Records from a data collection
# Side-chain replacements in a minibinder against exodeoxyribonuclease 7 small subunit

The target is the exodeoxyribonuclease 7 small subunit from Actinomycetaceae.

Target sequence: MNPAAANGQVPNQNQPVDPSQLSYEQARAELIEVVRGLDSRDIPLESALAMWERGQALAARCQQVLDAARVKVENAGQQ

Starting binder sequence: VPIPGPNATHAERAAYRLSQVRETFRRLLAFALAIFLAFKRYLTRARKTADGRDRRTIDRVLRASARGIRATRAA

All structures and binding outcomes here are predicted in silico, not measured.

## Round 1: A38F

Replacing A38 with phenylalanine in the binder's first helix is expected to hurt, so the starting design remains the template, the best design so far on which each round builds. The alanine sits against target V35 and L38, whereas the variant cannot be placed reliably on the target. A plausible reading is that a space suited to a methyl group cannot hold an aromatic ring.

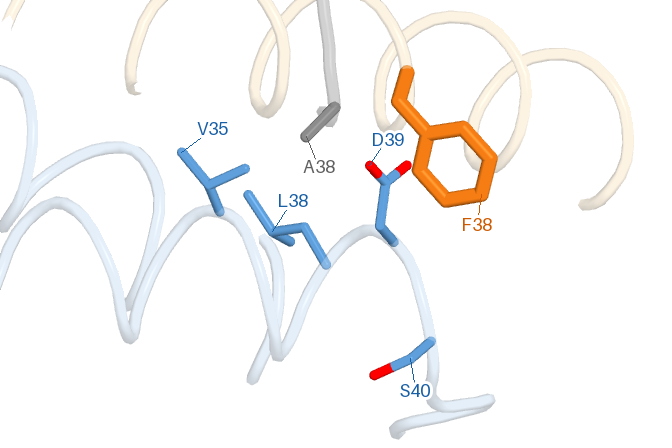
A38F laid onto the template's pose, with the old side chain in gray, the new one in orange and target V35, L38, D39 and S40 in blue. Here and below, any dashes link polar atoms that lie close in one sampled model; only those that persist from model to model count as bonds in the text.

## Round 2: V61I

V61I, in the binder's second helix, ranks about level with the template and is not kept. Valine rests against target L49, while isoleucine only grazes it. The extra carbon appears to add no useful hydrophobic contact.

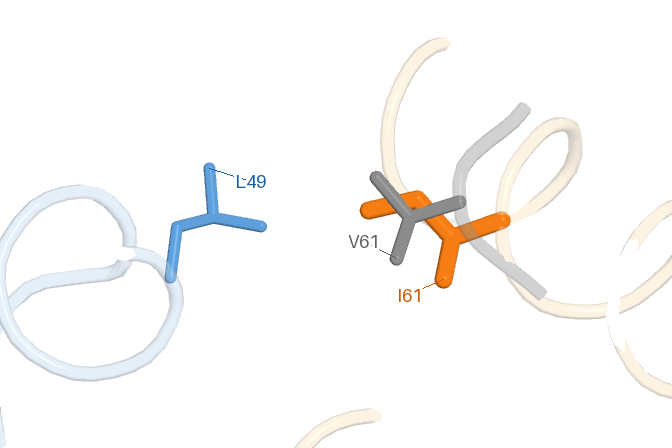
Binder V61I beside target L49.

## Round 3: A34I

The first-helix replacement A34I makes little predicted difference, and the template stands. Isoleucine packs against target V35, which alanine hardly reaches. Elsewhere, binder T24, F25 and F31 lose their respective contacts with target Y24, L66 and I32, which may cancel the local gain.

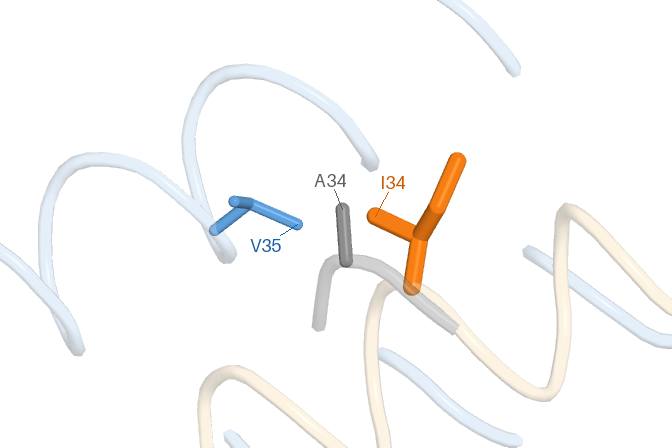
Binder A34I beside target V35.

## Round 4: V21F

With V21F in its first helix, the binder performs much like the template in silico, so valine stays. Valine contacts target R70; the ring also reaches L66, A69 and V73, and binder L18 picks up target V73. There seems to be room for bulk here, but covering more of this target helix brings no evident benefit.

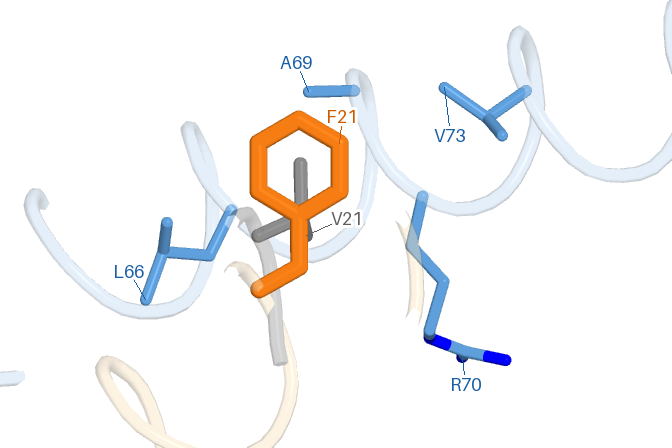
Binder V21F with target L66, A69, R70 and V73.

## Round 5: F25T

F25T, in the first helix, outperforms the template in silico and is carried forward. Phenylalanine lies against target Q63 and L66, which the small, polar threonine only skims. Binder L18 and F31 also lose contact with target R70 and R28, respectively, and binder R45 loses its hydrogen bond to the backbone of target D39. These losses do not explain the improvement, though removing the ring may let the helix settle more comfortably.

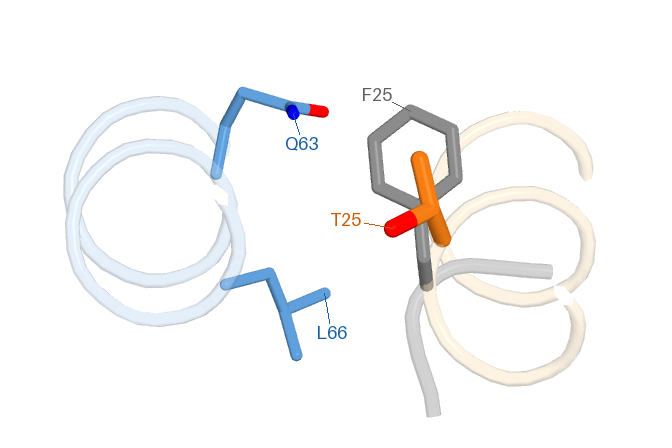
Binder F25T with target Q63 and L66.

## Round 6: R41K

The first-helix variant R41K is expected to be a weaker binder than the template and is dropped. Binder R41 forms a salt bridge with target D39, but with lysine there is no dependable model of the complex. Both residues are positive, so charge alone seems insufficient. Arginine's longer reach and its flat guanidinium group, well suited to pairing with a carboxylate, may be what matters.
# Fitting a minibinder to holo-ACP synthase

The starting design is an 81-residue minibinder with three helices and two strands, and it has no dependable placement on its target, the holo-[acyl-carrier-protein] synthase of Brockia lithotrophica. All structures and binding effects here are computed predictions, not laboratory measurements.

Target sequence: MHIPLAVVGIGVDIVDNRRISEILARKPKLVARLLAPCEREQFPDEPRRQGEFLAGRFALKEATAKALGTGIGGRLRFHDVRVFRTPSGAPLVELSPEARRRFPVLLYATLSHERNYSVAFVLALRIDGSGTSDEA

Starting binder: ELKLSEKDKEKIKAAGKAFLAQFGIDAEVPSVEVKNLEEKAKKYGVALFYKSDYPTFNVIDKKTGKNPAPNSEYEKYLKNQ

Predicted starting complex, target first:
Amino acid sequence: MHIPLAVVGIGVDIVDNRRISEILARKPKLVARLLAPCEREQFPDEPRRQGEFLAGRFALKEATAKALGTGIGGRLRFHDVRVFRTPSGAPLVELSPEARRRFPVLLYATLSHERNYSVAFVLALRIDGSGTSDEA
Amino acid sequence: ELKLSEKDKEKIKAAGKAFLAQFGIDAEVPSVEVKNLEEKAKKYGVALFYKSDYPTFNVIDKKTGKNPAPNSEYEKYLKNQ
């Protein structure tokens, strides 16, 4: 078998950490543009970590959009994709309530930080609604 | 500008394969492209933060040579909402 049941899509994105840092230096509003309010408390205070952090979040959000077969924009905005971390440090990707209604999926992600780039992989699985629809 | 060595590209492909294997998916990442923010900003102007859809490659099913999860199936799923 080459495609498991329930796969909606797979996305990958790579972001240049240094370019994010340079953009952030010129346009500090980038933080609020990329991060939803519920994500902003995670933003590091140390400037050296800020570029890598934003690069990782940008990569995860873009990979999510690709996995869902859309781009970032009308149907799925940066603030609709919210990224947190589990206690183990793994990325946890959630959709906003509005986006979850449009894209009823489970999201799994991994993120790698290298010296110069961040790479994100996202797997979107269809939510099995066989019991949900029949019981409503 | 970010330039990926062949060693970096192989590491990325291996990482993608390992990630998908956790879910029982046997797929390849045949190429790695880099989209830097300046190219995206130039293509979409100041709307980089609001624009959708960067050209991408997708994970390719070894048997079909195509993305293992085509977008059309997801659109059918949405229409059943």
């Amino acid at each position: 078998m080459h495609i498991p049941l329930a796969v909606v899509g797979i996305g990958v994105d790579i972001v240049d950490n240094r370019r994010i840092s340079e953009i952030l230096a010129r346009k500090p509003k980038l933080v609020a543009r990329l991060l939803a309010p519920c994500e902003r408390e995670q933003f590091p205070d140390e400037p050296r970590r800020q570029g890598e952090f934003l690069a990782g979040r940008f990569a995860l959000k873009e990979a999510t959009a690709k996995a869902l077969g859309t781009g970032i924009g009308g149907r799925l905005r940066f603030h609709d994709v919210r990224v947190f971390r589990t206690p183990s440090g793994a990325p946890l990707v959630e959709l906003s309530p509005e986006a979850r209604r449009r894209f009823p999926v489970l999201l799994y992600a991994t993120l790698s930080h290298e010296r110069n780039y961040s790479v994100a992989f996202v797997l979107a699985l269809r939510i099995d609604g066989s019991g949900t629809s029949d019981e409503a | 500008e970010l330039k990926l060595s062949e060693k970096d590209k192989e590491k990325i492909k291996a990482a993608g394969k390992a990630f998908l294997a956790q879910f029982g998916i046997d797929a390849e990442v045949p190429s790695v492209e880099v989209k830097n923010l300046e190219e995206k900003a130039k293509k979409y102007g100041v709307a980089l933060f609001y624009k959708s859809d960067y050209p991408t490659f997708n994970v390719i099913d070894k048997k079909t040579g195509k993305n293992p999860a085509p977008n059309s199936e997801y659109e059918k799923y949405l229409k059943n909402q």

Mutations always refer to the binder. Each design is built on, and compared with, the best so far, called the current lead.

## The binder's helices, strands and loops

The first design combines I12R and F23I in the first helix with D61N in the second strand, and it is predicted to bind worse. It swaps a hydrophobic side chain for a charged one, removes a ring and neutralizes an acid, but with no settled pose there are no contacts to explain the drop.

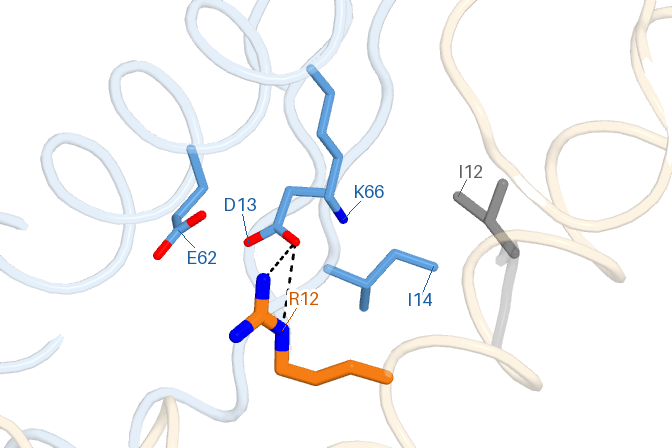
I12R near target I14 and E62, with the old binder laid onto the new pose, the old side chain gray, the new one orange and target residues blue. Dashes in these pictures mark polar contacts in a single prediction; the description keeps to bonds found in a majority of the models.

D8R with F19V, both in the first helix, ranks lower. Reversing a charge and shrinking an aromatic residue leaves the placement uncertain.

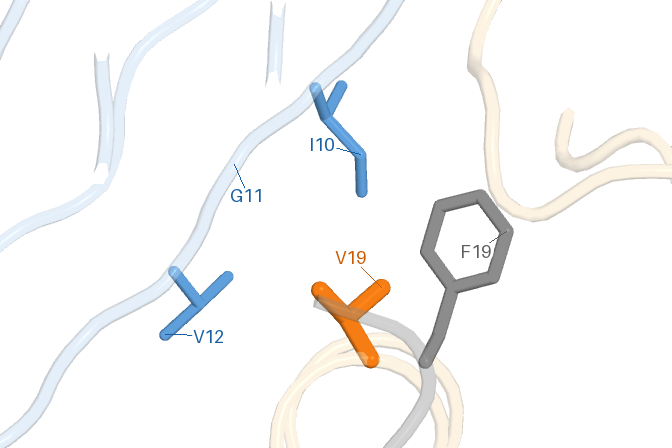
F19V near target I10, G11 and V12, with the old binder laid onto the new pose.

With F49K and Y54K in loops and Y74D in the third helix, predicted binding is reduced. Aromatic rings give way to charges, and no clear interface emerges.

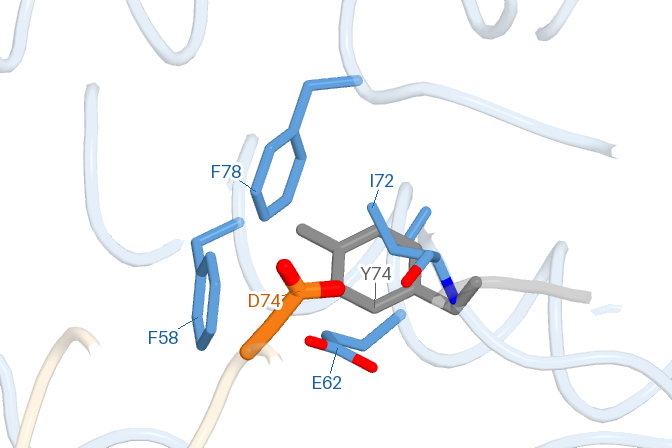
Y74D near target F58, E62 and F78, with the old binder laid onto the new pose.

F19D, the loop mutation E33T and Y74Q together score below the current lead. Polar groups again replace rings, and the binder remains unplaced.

*PROBLEM DESCRIPTION*:
Starting with the first line of the entries, transcribe every line up to and including the one with "## Round 1: A38F".

*COMPLETED TASK*:
# Side-chain replacements in a minibinder against exodeoxyribonuclease 7 small subunit

The target is the exodeoxyribonuclease 7 small subunit from Actinomycetaceae.

Target sequence: MNPAAANGQVPNQNQPVDPSQLSYEQARAELIEVVRGLDSRDIPLESALAMWERGQALAARCQQVLDAARVKVENAGQQ

Starting binder sequence: VPIPGPNATHAERAAYRLSQVRETFRRLLAFALAIFLAFKRYLTRARKTADGRDRRTIDRVLRASARGIRATRAA

All structures and binding outcomes here are predicted in silico, not measured.

## Round 1: A38F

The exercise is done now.